Associations take AML concerns to FMA
From this year, reporting entities are required to complete an annual return each year for the period from July 1 to June 30. The report has to be completed by August 30.
It asks for details of the business, including the number of transactions done each year, the gross value of transactions, details of clients and how those clients were signed up.
There are concerns that if every transaction has to be detailed, and an adviser has a lot of clients and contributions or withdrawals being made, each report could take a long time.
It has been suggested that a better option would be to monitor individual higher-risk clients rather than each transaction.
Murray Weatherston, of SiFA, confirmed there had been meetings with the FMA but said he could not say what had been discussed.
He said the AML reporting requirements could be onerous. “Our view is that the AML risk presented by financial advisers doesn’t seem to be anywhere near as large as the officials’ perception... many of us were surprised advisers got caught in the regime at all when lawyers don’t.”
Financial advisers had earlier been given a structural risk assessment by the regulator of medium/high.
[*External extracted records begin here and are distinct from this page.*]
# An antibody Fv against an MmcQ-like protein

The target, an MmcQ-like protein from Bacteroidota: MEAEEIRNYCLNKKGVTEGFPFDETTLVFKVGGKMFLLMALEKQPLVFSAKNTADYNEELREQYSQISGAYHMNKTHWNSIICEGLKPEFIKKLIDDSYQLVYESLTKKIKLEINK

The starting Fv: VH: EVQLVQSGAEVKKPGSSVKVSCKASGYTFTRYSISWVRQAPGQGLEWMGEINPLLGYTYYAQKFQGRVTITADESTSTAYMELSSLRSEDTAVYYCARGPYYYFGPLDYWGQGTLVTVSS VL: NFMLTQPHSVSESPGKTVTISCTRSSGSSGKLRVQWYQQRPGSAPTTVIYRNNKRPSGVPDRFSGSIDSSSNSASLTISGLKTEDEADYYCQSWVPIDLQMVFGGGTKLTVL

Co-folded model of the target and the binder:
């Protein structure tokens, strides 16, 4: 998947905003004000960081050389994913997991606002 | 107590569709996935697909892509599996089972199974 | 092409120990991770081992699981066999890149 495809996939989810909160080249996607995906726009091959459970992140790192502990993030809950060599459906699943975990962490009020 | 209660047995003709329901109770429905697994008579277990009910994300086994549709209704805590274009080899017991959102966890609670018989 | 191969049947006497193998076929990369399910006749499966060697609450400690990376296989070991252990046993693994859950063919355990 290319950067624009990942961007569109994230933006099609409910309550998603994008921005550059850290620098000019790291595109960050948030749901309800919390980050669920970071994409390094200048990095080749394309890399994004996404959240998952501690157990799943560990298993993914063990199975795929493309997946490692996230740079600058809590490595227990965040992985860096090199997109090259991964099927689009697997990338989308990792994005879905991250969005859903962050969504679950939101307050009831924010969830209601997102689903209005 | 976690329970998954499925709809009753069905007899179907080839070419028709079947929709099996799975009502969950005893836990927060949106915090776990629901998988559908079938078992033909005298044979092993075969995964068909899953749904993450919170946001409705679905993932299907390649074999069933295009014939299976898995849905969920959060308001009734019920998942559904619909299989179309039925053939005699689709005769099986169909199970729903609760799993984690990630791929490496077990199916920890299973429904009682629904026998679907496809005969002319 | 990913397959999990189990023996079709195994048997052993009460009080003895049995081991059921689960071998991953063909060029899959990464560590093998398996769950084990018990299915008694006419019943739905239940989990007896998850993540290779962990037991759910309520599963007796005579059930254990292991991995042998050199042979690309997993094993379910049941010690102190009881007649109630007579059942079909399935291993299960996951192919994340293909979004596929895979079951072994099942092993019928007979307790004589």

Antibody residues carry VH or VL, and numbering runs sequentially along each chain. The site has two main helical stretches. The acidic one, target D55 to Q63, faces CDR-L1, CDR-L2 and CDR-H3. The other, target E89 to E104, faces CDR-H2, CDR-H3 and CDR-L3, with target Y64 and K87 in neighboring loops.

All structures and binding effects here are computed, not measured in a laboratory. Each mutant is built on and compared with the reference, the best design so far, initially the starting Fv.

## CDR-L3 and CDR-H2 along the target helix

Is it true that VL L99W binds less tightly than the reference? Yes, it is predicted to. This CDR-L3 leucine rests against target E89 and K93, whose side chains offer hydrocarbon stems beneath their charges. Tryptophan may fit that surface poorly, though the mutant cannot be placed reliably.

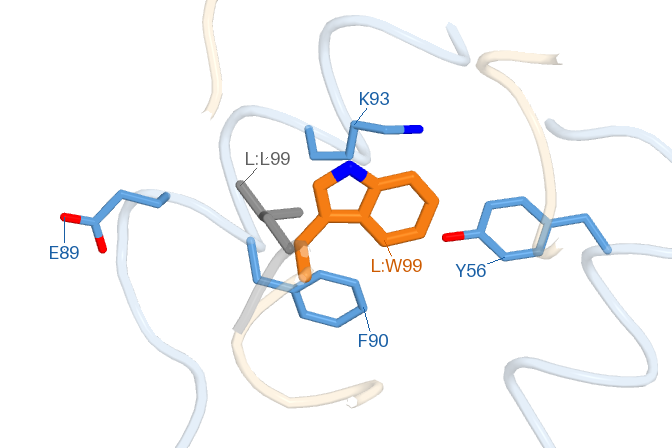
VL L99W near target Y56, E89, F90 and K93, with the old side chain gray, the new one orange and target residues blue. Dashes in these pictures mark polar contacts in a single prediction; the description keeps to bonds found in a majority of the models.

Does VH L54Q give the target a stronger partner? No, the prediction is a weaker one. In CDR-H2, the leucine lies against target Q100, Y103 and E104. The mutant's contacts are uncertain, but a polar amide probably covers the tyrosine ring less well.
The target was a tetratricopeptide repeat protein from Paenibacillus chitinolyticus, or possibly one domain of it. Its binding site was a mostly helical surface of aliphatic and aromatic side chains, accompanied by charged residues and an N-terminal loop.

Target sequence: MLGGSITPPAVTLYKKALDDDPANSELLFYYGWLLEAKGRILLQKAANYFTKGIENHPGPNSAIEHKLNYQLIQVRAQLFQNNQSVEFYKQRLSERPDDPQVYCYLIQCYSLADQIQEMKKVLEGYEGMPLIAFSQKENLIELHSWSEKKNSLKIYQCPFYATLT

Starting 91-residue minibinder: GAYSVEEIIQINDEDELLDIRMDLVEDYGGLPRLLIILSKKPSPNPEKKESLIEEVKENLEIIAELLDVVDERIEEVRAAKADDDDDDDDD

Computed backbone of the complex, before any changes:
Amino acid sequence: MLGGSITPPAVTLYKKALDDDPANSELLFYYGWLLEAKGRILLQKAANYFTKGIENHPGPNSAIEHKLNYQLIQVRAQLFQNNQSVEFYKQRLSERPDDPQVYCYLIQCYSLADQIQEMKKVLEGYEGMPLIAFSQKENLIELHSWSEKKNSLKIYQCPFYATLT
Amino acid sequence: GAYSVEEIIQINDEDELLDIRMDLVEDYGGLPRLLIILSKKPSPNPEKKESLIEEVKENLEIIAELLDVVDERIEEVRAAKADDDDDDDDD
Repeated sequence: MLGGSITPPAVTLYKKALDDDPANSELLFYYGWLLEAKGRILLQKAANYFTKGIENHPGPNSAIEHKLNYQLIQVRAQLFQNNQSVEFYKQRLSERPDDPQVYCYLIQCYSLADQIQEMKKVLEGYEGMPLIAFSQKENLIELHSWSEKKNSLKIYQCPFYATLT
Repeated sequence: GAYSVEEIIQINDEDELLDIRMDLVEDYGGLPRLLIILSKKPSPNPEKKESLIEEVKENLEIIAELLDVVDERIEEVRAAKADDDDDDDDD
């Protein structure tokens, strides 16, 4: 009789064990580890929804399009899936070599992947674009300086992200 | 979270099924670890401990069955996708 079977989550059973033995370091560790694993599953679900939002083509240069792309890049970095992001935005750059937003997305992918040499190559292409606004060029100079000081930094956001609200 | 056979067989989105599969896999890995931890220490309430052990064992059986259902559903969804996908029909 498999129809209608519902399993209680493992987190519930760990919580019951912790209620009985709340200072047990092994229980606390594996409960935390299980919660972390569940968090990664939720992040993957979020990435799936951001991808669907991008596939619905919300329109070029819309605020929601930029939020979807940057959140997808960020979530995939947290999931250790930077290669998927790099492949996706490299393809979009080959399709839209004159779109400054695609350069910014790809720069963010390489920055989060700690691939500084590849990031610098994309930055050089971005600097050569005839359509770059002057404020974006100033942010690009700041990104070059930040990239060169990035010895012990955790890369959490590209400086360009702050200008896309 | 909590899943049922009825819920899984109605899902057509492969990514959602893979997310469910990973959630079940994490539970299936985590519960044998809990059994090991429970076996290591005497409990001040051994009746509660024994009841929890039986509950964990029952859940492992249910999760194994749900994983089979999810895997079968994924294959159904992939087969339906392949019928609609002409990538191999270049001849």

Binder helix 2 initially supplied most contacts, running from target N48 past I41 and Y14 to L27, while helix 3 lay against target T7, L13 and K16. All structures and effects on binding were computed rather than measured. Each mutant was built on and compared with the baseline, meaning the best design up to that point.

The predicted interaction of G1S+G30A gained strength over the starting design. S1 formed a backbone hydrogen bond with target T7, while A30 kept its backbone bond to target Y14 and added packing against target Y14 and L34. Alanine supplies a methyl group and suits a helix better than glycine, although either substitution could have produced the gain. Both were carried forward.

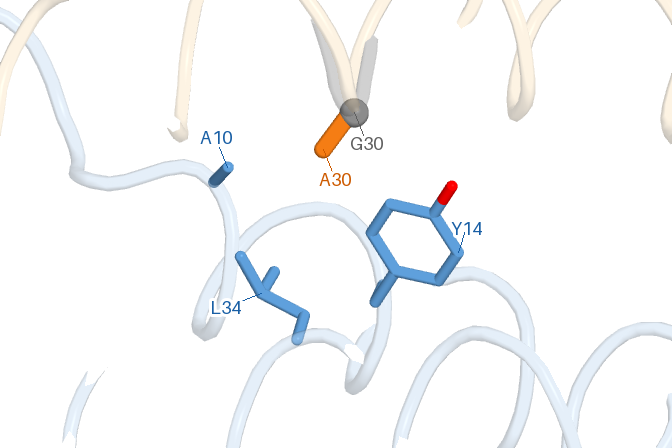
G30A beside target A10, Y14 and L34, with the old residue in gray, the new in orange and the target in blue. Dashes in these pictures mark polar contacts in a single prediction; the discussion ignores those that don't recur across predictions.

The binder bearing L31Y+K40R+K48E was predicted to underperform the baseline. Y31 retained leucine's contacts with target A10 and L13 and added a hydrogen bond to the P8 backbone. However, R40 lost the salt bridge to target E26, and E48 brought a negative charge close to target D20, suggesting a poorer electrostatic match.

A Securities Commission document said: “They are the contact point between investment product providers and customers. They have knowledge of, and opportunity to question, a customer, when product providers, who typically have limited or no customer contact, do not.”
The FMA is believed to have been open to discussion on the requirements.
Departing IFA president Nigel Tate had previously suggested the AML reporting be tied in with other financial adviser regulatory requirements, such as licensing. but Weatherston said that was not a solution because AML reporting is done by each reporting entity, not each individual adviser.